At Carlsbad Caverns, volunteers comb the caverns collecting lint. One five-day effort netted as much as 23 kilograms. Rangers also have sweep packs and spill kits for the more delicate and sometimes nasty work that can include cleaning up human waste along the trail.

“It’s such a dark area, sometimes people don’t notice that it’s there. So they walk through it and it tracks it throughout the entire cave," says Joseph Ward, a park guide who is working specifically on getting the 'leave no trace' message out to park visitors and classrooms.

The rangers' kits can include gloves, bin bags, water, bleach mixtures for decontamination, vacuums and even bamboo toothbrushes and tweezers for those hard-to-reach spots.

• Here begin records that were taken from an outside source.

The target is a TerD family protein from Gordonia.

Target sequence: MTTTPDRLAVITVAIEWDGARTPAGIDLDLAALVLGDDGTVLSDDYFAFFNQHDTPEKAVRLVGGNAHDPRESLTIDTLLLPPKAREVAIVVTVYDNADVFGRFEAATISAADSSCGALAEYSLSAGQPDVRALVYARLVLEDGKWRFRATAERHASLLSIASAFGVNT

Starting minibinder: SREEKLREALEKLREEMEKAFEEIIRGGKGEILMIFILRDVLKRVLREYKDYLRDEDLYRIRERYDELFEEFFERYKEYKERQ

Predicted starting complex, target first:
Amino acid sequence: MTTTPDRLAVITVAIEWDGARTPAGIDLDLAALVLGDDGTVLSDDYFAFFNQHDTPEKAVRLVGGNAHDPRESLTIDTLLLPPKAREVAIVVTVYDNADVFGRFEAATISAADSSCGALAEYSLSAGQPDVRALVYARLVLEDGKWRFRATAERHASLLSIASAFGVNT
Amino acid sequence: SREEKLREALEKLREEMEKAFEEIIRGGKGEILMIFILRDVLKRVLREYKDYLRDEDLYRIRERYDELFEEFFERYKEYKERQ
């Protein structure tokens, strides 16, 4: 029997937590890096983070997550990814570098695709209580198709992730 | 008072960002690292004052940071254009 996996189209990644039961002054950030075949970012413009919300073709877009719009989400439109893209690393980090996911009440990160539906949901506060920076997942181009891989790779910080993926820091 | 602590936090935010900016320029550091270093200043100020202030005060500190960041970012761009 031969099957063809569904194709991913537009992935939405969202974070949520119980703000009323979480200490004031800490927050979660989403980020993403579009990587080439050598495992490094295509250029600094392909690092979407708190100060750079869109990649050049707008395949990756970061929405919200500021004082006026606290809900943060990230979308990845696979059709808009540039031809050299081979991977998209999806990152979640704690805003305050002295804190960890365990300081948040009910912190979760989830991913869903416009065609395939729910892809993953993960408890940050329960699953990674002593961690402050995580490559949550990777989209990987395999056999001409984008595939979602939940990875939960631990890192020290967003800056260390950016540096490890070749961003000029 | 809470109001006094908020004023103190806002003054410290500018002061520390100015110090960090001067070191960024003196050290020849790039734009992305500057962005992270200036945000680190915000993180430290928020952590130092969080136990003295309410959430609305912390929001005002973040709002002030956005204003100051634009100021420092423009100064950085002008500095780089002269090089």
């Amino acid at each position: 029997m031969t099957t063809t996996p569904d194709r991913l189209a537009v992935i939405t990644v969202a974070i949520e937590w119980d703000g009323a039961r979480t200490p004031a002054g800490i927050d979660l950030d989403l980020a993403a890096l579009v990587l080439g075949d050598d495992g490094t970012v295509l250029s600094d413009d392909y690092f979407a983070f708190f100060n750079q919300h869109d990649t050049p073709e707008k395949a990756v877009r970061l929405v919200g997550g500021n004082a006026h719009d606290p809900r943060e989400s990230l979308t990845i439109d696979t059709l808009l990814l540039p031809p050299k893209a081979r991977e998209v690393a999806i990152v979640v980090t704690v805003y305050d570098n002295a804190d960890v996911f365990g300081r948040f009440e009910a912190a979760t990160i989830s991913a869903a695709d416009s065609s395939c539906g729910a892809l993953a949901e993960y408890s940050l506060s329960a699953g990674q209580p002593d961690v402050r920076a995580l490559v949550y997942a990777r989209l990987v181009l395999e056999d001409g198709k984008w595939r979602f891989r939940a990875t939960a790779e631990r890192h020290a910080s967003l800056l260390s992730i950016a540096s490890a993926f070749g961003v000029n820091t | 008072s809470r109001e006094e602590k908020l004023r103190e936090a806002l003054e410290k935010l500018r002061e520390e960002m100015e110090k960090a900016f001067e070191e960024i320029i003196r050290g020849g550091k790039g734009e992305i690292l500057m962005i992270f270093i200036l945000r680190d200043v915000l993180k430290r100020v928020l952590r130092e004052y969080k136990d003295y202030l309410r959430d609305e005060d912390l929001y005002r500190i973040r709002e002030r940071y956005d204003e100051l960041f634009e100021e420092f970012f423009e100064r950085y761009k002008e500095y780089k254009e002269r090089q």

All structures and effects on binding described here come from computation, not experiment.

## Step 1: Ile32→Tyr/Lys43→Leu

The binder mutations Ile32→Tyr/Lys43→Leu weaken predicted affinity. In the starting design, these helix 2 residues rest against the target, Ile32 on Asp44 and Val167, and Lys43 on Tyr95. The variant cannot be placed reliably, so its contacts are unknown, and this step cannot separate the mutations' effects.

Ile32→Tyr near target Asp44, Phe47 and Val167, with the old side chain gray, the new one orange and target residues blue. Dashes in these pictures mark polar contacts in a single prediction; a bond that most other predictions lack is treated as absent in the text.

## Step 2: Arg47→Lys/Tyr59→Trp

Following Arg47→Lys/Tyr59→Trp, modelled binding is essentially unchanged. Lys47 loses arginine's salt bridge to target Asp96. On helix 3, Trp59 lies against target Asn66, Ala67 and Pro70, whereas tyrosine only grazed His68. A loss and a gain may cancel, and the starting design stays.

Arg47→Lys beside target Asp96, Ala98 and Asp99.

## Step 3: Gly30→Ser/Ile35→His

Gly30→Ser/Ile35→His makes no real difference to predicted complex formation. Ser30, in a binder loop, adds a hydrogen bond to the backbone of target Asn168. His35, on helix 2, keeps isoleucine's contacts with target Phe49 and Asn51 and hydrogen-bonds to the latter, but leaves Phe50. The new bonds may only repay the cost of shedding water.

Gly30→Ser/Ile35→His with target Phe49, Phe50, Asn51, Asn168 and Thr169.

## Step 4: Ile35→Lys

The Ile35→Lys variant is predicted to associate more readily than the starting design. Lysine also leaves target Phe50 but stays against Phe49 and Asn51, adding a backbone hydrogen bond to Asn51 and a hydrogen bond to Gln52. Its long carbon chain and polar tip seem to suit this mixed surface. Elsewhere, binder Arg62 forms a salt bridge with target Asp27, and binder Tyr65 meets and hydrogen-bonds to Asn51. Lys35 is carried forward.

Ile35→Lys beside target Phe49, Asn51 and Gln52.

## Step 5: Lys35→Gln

As for the spilled Cheetos, Ward says that could have been avoided because the park doesn't allow food beyond the confines of the historic underground lunchroom.

After the bag was discovered in July, cave specialists at the park settled on the best way to clean it up. Most of the mess was scooped up, and a toothbrush was used to remove rings of mould and fungi that had spread to nearby cave formations. It was a 20-minute job.

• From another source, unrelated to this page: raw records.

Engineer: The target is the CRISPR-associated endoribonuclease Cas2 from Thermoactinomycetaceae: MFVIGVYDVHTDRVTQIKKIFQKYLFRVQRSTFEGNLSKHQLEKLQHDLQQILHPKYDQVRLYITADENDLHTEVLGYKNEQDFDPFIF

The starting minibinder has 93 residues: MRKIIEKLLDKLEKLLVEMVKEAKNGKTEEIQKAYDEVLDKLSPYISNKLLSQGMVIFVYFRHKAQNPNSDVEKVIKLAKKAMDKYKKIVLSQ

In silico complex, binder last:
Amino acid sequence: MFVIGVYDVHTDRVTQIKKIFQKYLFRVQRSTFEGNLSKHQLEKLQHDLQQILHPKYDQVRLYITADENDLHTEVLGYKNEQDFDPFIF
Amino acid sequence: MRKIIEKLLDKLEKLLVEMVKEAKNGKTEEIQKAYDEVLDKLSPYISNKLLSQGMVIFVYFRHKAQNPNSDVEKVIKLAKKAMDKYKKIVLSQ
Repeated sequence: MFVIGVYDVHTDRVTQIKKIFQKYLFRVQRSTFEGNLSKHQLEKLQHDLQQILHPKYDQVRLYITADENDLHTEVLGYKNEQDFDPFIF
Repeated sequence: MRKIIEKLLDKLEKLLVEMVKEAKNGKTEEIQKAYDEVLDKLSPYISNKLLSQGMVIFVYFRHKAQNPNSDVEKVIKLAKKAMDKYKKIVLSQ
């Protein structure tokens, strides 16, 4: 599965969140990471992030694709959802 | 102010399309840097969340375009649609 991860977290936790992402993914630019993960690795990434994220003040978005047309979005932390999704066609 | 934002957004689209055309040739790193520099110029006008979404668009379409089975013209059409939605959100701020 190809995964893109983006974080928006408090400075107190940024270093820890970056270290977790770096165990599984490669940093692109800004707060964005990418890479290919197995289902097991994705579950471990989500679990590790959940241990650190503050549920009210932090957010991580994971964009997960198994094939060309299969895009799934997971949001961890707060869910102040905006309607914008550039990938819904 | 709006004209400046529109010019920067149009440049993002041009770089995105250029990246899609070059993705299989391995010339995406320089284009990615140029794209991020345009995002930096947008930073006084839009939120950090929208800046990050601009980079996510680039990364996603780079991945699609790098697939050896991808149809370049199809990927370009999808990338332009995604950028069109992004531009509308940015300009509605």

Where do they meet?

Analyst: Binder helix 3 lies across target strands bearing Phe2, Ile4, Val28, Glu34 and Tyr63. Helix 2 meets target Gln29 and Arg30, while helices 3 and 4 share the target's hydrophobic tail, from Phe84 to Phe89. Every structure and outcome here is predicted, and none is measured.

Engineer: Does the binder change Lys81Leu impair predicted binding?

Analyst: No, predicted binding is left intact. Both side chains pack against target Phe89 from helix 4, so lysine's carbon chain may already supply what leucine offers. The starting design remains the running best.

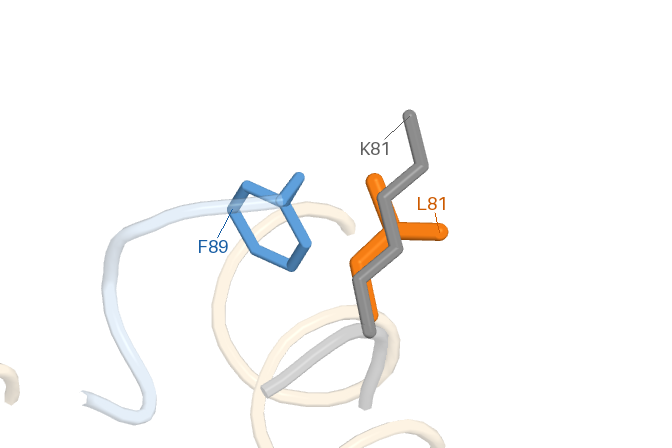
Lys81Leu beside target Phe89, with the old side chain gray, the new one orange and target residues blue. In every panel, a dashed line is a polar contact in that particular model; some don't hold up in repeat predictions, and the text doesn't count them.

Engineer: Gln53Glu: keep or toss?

Some jobs can take hours and involve several park employees, Ward says.

Hundreds of cave formations are shown decorating the Big Room at Carlsbad Caverns National Park near Carlsbad, N.M., December 2010.
Hundreds of cave formations are shown decorating the Big Room at Carlsbad Caverns National Park near Carlsbad, N.M., December 2010. - AP Photo/Susan Montoya Bryan, File

A balancing act between accessibility and protection

Robert Melnick, professor emeritus at the University of Oregon, has been studying the cultural landscape of Carlsbad Caverns, including features like a historic wooden staircase that has become another breeding ground for exotic mould and fungi. He and his team submitted a report to the park this week that details those resources and makes recommendations for how the park can manage them into the future.

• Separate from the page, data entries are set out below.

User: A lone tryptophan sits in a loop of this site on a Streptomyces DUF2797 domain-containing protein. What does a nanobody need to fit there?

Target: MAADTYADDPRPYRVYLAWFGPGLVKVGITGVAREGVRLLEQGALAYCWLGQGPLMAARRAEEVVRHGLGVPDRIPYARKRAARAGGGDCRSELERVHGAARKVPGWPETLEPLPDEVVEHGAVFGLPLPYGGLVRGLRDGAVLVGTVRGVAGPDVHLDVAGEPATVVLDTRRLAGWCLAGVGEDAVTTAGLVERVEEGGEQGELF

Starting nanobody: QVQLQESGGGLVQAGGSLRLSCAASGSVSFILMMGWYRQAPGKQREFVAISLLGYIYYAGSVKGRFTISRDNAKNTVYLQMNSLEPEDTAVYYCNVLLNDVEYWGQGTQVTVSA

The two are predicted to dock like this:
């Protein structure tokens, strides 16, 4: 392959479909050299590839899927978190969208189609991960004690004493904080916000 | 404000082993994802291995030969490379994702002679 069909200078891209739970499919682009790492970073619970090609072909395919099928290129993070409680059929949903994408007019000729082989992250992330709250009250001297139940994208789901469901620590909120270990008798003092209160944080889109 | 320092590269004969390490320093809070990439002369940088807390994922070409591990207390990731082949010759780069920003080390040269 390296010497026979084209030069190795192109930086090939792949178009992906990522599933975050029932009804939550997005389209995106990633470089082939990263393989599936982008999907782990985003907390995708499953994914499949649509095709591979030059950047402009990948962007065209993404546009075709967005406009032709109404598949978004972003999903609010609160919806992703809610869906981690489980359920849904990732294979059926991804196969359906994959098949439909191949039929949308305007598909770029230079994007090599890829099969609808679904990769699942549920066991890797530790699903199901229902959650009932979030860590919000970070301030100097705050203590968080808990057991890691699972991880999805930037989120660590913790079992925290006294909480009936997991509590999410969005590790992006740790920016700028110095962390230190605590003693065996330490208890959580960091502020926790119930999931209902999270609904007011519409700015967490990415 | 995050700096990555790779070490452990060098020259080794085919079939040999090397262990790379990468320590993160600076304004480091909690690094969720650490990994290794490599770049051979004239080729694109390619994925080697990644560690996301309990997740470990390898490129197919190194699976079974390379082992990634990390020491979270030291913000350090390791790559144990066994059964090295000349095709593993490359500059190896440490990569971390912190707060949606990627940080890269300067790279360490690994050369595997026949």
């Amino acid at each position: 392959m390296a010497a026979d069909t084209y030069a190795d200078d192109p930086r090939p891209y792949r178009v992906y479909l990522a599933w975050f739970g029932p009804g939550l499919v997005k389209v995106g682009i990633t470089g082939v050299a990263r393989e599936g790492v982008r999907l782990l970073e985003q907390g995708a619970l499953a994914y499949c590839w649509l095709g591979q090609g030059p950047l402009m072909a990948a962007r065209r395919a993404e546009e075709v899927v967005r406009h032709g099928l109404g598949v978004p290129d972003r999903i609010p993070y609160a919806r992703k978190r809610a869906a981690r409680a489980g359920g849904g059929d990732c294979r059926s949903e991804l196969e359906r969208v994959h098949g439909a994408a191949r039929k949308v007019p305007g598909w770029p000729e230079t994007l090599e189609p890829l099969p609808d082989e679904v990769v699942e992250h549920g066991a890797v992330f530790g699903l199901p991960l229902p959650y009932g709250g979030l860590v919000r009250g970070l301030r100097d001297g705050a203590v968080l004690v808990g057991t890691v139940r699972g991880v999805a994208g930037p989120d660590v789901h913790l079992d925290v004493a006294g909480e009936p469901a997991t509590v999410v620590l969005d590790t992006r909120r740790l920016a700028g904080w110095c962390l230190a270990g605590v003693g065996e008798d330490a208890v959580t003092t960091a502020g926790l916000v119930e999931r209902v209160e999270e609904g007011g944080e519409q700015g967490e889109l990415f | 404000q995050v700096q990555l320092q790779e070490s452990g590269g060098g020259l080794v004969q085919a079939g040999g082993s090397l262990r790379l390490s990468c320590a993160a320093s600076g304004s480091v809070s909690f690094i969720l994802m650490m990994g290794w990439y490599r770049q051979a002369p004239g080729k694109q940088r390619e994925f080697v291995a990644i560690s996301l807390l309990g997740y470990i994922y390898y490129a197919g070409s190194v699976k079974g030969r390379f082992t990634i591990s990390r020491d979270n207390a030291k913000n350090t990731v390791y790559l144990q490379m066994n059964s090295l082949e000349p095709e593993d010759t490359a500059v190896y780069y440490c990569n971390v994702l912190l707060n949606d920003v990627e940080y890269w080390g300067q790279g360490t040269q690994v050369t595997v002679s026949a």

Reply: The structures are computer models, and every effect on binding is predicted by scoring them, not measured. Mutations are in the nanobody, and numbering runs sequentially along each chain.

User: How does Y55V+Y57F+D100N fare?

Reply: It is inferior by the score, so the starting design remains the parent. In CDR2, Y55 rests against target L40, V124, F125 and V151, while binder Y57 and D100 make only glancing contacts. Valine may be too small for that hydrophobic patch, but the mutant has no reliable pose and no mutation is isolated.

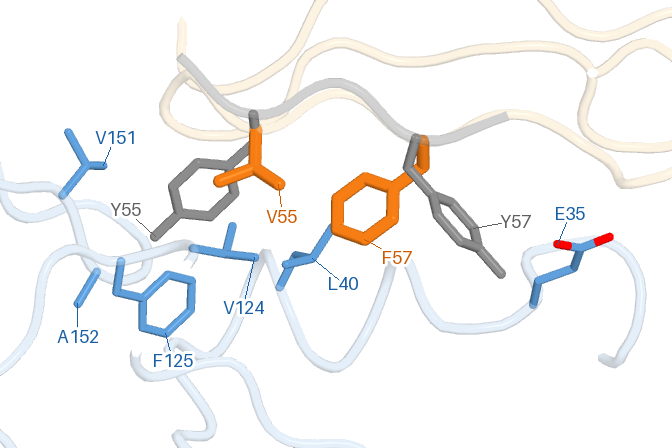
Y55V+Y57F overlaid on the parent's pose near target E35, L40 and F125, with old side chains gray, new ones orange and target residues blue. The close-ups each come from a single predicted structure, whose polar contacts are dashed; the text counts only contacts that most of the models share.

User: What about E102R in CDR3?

The balancing act for park managers at Carlsbad and elsewhere, Melnick says, is meeting the dual mandate of preserving and protecting landscapes while also making them accessible.

“I don’t quite know how you would monitor it except to constantly remind people that the underground, the caves are a very, very sensitive natural environment,” he says.

Pleas to treat the caverns with respect are plastered on signs throughout the park, rangers give orientations to visitors before they go underground, and reminders of the do's and don'ts are printed on the back of each ticket stub.

But sometimes there is a disconnect between awareness and personal responsibility, says JD Tanner, director of education and training at Leave No Trace.

Related

Small actions can cause irreversible damage

Many people may be aware of the need to “keep it pristine”, but Tanner says the message doesn’t always translate into action or there is a lack of understanding that small actions - even leaving a piece of rubbish - can have irreversible damage in a fragile ecosystem.

"If someone doesn’t feel a personal stake in the preservation of these environments, they may not take the rules seriously,” Tanner says.

Diana Northup, a microbiologist who has spent years studying cave environments around the world, once crawled up the main corridor at Carlsbad Caverns to log everything that humans left behind.

“So this is just one thing of very many,” she says of the Cheetos.

As many as 2,000 people cruise through the caverns on any given day during the busy season. With them come hair and skin fragments, and those fragments can have their own microbes on board.

“So it can be really, really bad or it can just be us and all the stuff we’re shedding,” Northup says of human contamination within cave environments. “But here’s the other side of the coin: The only way you can protect caves is for people to be able to see them and experience them.”

“The biggest thing,” she says, “is you have to get people to value and want to preserve the caves and let them know what they can do to have that happen.”